WHAT IS NEEDED: Only one stretch of the data below is wanted: the lines starting at the one with "# Fitting a" and ending at the one with "Our first trial", both included, given again exactly.

*** RAW DATA Section Begins ***

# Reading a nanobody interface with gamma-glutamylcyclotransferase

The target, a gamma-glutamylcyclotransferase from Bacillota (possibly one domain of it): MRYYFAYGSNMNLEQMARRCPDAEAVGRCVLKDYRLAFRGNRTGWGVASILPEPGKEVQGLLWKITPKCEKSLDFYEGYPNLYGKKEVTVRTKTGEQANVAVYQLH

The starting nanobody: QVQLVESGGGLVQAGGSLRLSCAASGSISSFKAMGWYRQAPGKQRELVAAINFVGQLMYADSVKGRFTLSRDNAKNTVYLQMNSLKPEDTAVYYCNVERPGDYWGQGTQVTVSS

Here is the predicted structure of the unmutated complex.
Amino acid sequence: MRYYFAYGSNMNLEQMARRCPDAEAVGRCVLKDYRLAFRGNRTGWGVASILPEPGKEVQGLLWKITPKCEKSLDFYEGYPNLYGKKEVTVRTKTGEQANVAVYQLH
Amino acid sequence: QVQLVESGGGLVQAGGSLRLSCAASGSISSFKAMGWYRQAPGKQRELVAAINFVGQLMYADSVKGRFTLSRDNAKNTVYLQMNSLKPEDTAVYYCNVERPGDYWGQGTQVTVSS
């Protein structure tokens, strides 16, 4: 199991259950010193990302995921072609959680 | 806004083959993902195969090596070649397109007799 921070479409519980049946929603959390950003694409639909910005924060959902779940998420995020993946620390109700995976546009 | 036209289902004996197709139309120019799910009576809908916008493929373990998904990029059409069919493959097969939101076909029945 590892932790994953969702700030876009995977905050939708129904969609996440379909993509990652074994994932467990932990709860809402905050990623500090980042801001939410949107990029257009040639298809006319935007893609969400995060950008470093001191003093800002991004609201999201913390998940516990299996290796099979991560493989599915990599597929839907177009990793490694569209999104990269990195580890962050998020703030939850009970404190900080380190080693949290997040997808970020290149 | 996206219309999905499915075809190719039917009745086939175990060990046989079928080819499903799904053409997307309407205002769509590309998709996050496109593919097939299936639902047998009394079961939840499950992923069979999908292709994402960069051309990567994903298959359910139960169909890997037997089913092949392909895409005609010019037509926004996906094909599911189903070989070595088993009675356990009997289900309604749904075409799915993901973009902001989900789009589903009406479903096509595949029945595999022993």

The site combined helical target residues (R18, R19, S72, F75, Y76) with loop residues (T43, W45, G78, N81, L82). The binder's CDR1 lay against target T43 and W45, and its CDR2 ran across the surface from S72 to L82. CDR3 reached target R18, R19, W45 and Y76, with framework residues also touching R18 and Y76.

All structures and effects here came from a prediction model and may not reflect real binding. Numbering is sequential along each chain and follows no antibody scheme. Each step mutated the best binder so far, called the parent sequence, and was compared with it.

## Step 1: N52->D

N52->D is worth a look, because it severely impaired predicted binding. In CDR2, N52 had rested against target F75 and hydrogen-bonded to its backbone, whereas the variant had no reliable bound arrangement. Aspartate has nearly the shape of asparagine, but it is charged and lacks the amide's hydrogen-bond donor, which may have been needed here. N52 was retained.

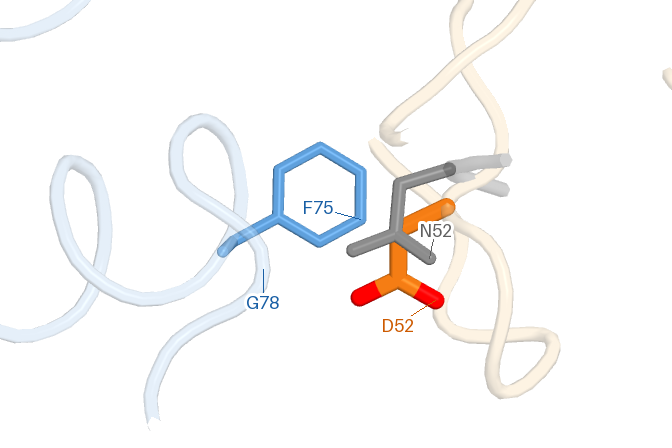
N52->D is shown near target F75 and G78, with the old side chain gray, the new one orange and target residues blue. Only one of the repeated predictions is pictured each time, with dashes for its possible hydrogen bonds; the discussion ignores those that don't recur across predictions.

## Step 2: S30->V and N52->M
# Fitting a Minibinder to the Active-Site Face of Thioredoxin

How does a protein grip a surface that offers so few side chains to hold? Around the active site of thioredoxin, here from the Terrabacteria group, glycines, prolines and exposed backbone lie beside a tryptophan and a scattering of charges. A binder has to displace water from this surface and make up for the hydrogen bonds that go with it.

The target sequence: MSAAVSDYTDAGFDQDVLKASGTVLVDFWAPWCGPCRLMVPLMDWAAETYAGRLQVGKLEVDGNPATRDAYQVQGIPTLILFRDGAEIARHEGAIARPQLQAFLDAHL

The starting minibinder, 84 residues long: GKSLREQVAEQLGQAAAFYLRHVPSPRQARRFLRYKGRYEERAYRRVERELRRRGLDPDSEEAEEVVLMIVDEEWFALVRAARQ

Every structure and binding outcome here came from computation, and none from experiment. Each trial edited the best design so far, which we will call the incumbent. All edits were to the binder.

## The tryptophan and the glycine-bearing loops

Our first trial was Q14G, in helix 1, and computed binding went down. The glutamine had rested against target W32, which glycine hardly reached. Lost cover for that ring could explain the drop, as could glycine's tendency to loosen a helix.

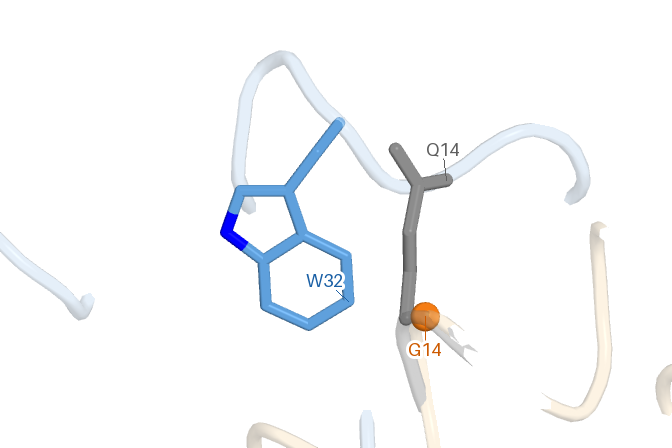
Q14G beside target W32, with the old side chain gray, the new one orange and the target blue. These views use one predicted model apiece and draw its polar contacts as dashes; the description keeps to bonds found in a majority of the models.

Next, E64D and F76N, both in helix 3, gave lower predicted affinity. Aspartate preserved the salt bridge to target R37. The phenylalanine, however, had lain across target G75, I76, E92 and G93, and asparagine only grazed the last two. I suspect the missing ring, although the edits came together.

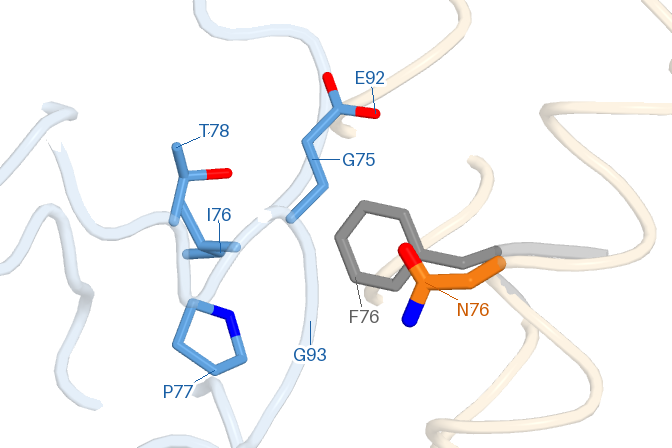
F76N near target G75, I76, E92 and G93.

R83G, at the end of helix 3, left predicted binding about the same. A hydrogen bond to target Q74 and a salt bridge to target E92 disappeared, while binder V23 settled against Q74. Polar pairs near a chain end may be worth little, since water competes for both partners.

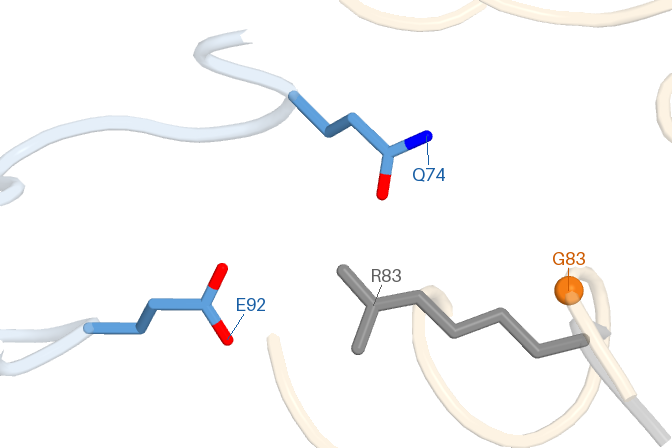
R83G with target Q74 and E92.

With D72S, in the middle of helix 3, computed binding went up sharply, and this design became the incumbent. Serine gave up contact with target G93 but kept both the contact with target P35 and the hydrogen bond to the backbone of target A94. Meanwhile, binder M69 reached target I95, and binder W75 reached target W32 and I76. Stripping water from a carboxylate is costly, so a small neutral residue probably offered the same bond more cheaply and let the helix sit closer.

*** RAW DATA Section Ends ***

RESPONSE:
# Fitting a Minibinder to the Active-Site Face of Thioredoxin

How does a protein grip a surface that offers so few side chains to hold? Around the active site of thioredoxin, here from the Terrabacteria group, glycines, prolines and exposed backbone lie beside a tryptophan and a scattering of charges. A binder has to displace water from this surface and make up for the hydrogen bonds that go with it.

The target sequence: MSAAVSDYTDAGFDQDVLKASGTVLVDFWAPWCGPCRLMVPLMDWAAETYAGRLQVGKLEVDGNPATRDAYQVQGIPTLILFRDGAEIARHEGAIARPQLQAFLDAHL

The starting minibinder, 84 residues long: GKSLREQVAEQLGQAAAFYLRHVPSPRQARRFLRYKGRYEERAYRRVERELRRRGLDPDSEEAEEVVLMIVDEEWFALVRAARQ

Every structure and binding outcome here came from computation, and none from experiment. Each trial edited the best design so far, which we will call the incumbent. All edits were to the binder.

## The tryptophan and the glycine-bearing loops

Our first trial was Q14G, in helix 1, and computed binding went down. The glutamine had rested against target W32, which glycine hardly reached. Lost cover for that ring could explain the drop, as could glycine's tendency to loosen a helix.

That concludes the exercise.